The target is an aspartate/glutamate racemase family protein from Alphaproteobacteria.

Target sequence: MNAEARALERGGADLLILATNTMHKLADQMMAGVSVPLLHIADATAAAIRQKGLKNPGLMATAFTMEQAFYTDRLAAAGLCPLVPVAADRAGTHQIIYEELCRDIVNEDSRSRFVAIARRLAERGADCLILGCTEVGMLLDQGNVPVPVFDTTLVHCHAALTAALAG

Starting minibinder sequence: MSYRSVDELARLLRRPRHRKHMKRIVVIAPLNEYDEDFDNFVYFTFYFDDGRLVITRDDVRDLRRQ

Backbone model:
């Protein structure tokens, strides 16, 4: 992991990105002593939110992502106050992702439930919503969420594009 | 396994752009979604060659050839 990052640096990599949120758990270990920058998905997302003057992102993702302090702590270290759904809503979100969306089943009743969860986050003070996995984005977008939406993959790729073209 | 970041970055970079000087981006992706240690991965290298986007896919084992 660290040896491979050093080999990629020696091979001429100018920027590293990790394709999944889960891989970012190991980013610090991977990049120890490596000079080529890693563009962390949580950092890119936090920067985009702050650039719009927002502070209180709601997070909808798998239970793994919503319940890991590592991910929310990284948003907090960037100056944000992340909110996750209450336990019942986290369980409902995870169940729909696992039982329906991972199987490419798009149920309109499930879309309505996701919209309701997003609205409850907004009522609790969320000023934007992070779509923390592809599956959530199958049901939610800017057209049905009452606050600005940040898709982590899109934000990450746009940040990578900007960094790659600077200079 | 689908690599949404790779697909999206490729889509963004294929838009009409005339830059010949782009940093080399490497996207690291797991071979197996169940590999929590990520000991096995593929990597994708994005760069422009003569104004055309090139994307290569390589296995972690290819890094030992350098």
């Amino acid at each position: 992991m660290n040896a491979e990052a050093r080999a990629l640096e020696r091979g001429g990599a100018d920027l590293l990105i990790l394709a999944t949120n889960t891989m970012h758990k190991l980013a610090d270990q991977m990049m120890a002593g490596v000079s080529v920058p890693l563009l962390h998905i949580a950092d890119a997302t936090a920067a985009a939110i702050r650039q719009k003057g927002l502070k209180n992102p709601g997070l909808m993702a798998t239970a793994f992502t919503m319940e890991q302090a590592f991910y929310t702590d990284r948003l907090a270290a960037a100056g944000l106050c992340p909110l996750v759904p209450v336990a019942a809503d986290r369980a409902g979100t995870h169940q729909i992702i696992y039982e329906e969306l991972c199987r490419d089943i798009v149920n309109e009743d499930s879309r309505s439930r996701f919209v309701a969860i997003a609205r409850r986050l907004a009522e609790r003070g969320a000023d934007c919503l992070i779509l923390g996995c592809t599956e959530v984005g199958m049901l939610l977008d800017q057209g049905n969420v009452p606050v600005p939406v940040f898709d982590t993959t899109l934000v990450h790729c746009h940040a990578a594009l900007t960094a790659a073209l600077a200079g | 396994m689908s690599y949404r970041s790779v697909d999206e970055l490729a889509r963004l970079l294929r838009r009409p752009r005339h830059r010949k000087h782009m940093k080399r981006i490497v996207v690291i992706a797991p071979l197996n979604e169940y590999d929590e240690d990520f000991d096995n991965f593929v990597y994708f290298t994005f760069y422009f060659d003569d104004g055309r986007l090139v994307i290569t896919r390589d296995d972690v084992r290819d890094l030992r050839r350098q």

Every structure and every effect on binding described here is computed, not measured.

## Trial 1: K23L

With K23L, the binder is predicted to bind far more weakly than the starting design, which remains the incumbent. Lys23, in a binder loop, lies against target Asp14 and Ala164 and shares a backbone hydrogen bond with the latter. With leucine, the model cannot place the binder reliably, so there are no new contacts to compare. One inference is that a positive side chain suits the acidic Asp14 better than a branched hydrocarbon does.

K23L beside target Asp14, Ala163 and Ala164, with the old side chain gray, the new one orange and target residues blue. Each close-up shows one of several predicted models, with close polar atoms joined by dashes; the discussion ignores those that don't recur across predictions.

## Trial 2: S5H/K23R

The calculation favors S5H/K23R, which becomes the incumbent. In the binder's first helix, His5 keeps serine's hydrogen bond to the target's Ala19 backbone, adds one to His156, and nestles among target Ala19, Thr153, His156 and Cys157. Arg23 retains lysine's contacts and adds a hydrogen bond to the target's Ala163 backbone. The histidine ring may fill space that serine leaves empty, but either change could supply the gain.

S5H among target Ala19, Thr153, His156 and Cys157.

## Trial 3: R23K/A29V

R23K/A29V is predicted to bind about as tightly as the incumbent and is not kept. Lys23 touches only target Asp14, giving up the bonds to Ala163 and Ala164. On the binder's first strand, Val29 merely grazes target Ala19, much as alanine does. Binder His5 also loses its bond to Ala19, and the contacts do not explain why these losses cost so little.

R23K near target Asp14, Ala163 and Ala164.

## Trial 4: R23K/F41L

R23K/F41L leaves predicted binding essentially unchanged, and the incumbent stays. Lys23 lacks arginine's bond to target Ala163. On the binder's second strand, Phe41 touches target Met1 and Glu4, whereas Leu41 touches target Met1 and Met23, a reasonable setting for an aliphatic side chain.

...

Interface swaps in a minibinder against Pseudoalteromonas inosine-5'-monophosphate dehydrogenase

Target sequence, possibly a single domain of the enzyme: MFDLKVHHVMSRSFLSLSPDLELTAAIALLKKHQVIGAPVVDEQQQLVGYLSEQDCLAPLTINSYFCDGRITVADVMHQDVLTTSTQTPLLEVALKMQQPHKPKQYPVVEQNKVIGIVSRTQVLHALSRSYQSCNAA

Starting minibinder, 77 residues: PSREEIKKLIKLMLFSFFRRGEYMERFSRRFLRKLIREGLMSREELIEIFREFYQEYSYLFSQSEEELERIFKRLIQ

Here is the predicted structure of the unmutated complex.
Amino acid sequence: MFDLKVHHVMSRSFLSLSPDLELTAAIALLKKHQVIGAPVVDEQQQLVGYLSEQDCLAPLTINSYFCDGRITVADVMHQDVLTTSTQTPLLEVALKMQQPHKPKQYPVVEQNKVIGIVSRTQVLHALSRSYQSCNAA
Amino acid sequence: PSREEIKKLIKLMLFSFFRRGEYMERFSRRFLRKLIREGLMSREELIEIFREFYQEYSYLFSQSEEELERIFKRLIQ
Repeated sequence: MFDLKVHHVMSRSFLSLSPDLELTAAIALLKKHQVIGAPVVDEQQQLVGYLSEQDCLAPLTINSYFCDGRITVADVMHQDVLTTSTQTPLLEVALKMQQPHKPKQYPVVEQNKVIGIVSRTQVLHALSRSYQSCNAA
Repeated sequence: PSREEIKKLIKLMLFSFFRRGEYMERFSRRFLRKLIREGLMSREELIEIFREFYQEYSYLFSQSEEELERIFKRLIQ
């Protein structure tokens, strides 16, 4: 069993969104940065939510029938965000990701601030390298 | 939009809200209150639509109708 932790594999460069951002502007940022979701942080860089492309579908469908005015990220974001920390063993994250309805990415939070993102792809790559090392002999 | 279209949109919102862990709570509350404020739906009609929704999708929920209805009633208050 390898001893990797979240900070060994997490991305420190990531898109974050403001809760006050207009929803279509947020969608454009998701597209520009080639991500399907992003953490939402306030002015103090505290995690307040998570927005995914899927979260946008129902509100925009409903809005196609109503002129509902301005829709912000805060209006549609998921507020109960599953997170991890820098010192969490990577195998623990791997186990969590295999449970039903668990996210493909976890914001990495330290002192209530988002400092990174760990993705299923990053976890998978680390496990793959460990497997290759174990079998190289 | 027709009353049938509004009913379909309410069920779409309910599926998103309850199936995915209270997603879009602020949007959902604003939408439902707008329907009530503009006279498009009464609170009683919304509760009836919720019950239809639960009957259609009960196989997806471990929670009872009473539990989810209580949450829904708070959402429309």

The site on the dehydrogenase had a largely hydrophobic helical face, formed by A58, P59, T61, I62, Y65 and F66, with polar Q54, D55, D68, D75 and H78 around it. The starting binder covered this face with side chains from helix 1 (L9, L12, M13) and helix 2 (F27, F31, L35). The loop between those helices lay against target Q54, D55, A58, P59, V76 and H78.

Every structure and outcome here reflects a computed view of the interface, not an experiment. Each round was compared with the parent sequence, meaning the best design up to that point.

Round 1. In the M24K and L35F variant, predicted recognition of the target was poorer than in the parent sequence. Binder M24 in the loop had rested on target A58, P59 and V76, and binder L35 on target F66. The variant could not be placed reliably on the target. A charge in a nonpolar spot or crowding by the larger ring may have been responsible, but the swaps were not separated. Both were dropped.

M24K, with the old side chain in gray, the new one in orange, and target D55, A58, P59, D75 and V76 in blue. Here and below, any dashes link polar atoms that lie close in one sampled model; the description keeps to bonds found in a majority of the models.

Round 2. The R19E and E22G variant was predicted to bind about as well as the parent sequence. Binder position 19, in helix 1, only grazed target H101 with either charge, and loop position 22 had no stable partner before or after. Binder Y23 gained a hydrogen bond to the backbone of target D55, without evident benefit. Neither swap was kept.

==

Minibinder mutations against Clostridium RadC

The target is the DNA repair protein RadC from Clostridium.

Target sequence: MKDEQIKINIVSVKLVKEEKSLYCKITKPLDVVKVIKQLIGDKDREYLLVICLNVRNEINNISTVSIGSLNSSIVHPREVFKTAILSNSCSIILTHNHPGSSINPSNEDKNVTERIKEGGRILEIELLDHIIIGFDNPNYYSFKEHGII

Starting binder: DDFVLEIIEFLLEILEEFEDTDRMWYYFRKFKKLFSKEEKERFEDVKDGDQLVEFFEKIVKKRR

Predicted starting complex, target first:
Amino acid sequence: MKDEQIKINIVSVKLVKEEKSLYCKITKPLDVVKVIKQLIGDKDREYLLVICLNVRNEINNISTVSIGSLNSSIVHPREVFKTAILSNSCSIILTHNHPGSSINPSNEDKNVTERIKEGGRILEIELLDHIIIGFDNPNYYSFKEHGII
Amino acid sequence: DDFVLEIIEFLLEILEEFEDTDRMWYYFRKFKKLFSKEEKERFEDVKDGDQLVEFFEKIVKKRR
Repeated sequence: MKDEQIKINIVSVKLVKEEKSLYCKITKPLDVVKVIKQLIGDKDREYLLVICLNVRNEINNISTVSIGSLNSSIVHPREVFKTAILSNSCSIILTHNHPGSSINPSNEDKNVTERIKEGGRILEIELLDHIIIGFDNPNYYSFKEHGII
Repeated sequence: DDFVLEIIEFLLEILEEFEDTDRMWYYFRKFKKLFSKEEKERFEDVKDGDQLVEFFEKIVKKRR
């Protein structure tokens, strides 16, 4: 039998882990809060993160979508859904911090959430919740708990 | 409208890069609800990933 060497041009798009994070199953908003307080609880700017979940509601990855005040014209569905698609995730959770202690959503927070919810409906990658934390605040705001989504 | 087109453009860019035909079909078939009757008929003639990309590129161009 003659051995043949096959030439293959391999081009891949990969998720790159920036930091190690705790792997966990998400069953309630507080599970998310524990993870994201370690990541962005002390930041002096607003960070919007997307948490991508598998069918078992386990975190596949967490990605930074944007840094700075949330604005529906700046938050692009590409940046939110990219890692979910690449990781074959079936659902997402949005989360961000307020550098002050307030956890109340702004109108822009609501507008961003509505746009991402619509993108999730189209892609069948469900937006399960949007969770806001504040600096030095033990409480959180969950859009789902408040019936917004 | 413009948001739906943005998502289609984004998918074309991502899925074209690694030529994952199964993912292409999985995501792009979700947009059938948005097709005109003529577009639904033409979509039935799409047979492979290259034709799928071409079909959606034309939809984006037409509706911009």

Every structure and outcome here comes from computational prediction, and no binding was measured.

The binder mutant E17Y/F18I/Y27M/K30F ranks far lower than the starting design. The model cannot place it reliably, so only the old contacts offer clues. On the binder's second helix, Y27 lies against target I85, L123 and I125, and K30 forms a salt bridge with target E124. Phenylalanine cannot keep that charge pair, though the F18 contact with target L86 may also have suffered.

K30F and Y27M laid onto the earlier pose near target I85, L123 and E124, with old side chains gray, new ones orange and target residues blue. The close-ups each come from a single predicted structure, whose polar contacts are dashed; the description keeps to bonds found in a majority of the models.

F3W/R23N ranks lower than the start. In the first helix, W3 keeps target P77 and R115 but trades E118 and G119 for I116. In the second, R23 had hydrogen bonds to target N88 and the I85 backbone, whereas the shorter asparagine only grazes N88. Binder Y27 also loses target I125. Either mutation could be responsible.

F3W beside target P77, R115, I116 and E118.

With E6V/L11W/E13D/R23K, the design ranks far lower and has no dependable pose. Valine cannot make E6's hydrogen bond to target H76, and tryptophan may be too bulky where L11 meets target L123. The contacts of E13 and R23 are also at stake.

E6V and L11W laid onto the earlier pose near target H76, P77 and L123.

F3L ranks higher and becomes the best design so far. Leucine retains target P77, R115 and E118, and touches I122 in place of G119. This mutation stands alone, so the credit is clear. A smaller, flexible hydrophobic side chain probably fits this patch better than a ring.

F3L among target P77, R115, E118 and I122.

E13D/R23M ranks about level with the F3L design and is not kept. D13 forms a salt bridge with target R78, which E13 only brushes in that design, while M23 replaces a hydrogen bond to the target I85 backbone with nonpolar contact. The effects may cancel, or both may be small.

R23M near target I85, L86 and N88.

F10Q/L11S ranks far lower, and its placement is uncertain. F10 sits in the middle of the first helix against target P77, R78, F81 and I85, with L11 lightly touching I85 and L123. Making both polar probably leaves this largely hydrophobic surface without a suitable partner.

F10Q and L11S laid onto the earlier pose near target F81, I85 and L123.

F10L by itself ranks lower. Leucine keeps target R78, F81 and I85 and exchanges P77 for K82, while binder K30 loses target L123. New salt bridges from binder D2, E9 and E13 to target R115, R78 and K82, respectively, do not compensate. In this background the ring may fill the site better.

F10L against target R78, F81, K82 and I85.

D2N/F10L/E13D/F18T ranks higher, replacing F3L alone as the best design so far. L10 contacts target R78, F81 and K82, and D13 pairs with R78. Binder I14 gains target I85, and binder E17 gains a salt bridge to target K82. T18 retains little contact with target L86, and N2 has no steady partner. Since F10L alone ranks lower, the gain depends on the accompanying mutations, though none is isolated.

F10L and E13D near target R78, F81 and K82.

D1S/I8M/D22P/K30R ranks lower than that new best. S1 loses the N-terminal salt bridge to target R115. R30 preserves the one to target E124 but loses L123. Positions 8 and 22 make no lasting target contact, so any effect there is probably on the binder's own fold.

Exercise prompt
How many lines of the listing contain the word "earlier"? Reply with only the number.

Written reply
3